Peter Johnson, a condensed matter physicist at Brookhaven, studies a seemingly unrelated class of materials called high-temperature superconductors. Such compounds conduct electricity with no resistance when chilled to temperatures that are well above absolute zero but still very cold. Yet Johnson says that Fermi gases, quark-gluon plasmas and high-temperature superconductors have an important trait in common: The interactions between their constituent particles are so strong that the particles behave collectively rather than individually. The collective behavior of electrons in high-temperature superconductors has baffled physicists, frustrating attempts to understand these materials and perhaps build wires that can shuttle electricity resistance-free at room temperature (SN: 10/18/14, p. 22).
Intrigued by a possible connection between collective behavior and a liquidlike state, Johnson measured the viscosity of a high-temperature superconductor, bismuth strontium calcium copper oxide. He and his colleagues injected light into the compound, which kicked out electrons. The researchers measured the properties of each exiting electron to determine how quickly it flowed through the material. Johnson’s team concludes October 13 in Physical Review B that the electron flow is speedy enough to call the superconducting compound a nearly perfect fluid at temperatures around –180˚ C.
But the experimental technique doesn’t sit well with Jan Zaanen, a theoretical condensed matter physicist at Leiden University in the Netherlands. “It’s a blunder,” he says. “It doesn’t make sense.” Measuring single electrons to estimate the flow of all the electrons is like measuring one water molecule to determine the flow of a river, he says.
Study coauthor Jonathan Rameau of Brookhaven defends the research.
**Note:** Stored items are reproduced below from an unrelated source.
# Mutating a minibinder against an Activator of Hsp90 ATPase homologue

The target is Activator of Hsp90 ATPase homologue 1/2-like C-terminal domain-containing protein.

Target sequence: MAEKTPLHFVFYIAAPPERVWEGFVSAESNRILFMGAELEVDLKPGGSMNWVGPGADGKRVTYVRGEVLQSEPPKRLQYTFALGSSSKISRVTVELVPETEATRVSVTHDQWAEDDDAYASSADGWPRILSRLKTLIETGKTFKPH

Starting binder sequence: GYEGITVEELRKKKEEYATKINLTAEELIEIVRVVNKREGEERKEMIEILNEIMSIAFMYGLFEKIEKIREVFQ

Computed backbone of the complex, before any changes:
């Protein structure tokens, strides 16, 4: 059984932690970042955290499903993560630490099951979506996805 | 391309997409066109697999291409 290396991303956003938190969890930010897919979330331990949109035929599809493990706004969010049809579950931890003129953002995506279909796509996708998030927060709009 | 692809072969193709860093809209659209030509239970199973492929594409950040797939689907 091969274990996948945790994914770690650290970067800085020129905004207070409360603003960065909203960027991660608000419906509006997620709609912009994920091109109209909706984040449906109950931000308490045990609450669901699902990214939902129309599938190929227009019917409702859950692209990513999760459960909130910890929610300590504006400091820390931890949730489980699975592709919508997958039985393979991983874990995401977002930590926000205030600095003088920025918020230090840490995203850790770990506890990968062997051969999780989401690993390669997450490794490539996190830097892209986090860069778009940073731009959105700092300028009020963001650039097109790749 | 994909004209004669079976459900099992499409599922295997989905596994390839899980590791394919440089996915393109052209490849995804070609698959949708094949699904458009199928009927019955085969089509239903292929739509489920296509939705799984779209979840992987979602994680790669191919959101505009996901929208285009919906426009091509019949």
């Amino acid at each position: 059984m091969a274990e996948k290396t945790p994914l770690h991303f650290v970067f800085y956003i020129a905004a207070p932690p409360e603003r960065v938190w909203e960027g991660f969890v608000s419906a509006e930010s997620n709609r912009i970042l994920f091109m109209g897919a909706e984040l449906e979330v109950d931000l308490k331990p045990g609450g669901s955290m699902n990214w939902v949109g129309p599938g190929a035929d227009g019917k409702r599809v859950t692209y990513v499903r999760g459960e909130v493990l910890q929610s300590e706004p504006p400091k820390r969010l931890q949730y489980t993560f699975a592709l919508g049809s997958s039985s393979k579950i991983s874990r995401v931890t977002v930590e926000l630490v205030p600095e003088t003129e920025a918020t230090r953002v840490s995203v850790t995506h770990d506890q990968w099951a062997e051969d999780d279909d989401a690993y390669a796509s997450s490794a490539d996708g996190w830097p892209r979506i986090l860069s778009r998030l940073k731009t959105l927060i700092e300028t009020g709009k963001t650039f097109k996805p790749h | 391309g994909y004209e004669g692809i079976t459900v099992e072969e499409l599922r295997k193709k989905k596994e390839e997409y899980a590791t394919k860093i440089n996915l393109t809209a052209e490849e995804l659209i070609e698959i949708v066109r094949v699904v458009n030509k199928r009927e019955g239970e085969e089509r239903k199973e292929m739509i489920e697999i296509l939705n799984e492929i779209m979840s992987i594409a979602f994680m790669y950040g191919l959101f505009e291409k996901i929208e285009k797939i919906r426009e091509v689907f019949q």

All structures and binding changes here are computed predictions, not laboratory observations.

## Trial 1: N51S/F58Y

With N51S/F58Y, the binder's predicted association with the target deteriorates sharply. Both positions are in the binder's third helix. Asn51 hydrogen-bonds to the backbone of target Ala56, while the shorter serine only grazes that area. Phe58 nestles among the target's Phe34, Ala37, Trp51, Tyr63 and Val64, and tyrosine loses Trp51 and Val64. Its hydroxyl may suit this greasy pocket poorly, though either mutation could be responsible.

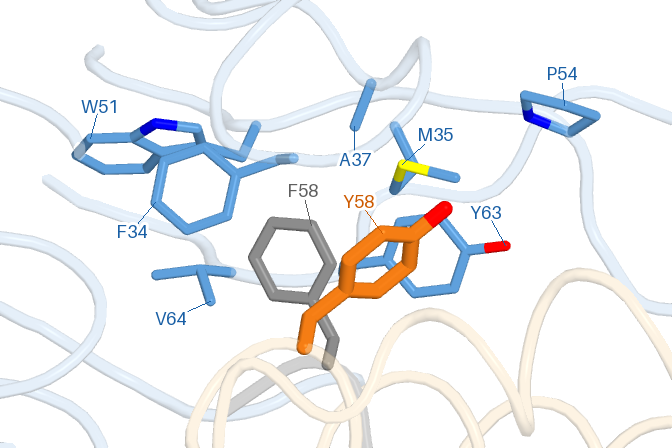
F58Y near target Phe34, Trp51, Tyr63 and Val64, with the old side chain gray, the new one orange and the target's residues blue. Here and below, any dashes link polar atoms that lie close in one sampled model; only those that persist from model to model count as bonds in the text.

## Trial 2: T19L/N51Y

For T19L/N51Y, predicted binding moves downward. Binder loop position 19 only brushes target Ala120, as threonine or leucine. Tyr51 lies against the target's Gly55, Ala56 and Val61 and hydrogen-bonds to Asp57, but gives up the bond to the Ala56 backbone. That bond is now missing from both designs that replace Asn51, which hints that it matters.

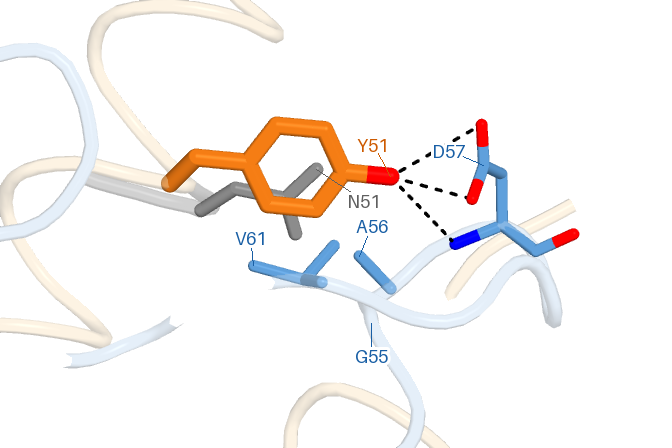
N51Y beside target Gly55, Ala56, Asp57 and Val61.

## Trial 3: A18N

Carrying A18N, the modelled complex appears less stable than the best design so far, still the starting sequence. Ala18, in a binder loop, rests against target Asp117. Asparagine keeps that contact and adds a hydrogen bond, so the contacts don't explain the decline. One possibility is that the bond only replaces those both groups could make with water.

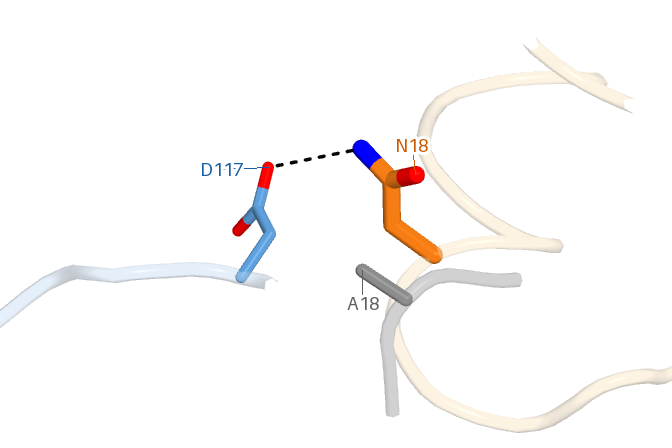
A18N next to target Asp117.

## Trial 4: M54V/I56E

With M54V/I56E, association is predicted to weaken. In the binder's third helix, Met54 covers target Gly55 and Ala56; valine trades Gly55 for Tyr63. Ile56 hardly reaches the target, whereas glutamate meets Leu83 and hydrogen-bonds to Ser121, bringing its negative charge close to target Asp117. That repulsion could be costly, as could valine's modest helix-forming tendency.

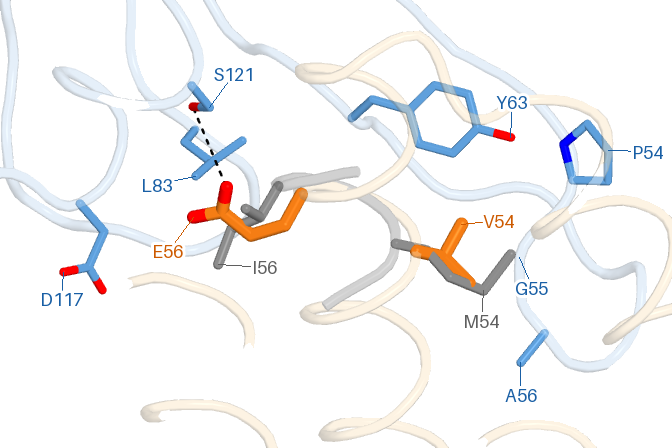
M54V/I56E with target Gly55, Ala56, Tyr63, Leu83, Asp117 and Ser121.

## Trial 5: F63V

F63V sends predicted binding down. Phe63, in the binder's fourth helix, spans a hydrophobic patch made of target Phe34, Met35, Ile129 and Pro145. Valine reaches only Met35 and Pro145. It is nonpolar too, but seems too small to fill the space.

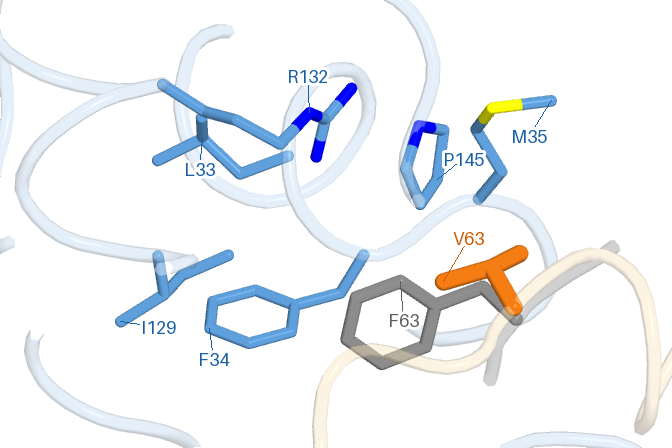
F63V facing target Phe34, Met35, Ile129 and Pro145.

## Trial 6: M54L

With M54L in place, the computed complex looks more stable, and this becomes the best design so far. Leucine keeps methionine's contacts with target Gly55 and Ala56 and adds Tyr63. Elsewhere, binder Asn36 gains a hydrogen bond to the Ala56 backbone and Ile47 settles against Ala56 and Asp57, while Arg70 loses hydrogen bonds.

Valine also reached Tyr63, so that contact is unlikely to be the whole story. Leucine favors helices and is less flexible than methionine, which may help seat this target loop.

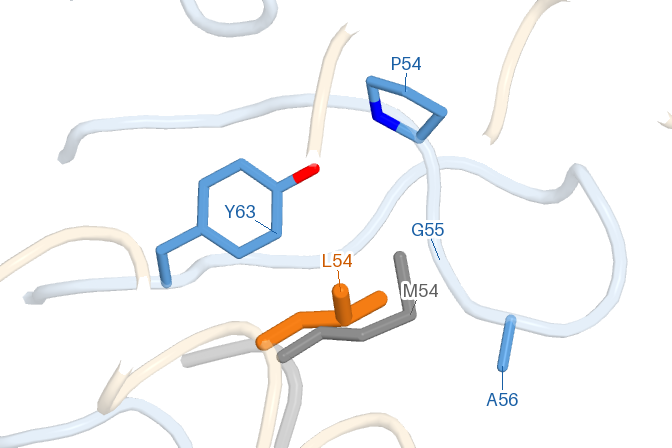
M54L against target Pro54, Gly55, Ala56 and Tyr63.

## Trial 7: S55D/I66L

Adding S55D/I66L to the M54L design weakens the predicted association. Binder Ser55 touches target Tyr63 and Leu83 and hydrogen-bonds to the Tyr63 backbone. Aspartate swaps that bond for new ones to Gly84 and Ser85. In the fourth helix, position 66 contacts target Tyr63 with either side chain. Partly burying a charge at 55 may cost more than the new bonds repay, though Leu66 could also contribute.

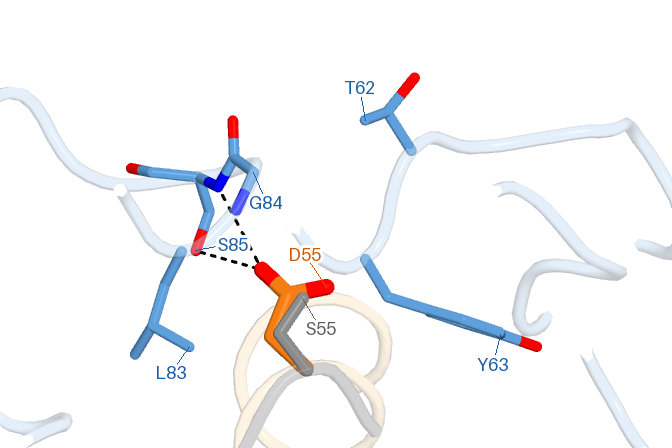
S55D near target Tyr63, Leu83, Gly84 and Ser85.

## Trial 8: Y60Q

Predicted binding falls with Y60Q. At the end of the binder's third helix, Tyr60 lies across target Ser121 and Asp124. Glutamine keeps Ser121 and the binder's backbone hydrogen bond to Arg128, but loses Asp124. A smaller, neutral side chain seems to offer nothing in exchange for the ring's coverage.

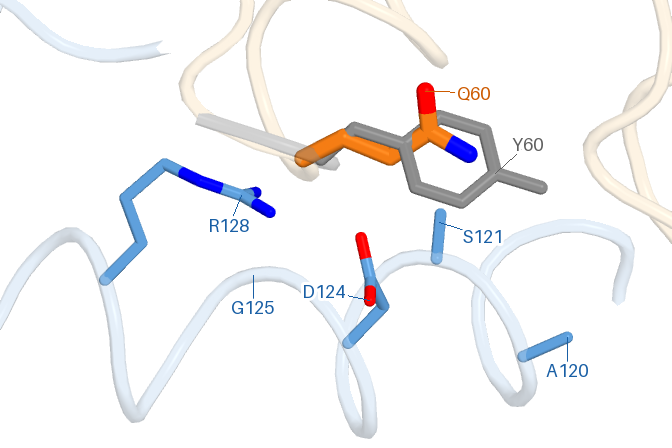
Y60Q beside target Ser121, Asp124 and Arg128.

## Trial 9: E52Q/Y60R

Each measurement provides a clue about what electrons encounter within the material, he says. “Even though we measure how fast this electron comes out, it actually gives us information about the medium from which the electron came.”
While also questioning the technique, Sean Hartnoll, a theoretical physicist at Stanford University, is more focused on the big picture. “This paper is a first, bold attempt to determine the viscosity of the electrons in a high-temperature superconductor,” he says. The work may encourage physicists to look at high-temperature superconductors as flowing liquids rather than simply electrical conduits, he says, which could help inspire ways to manipulate the materials for higher-temperature use.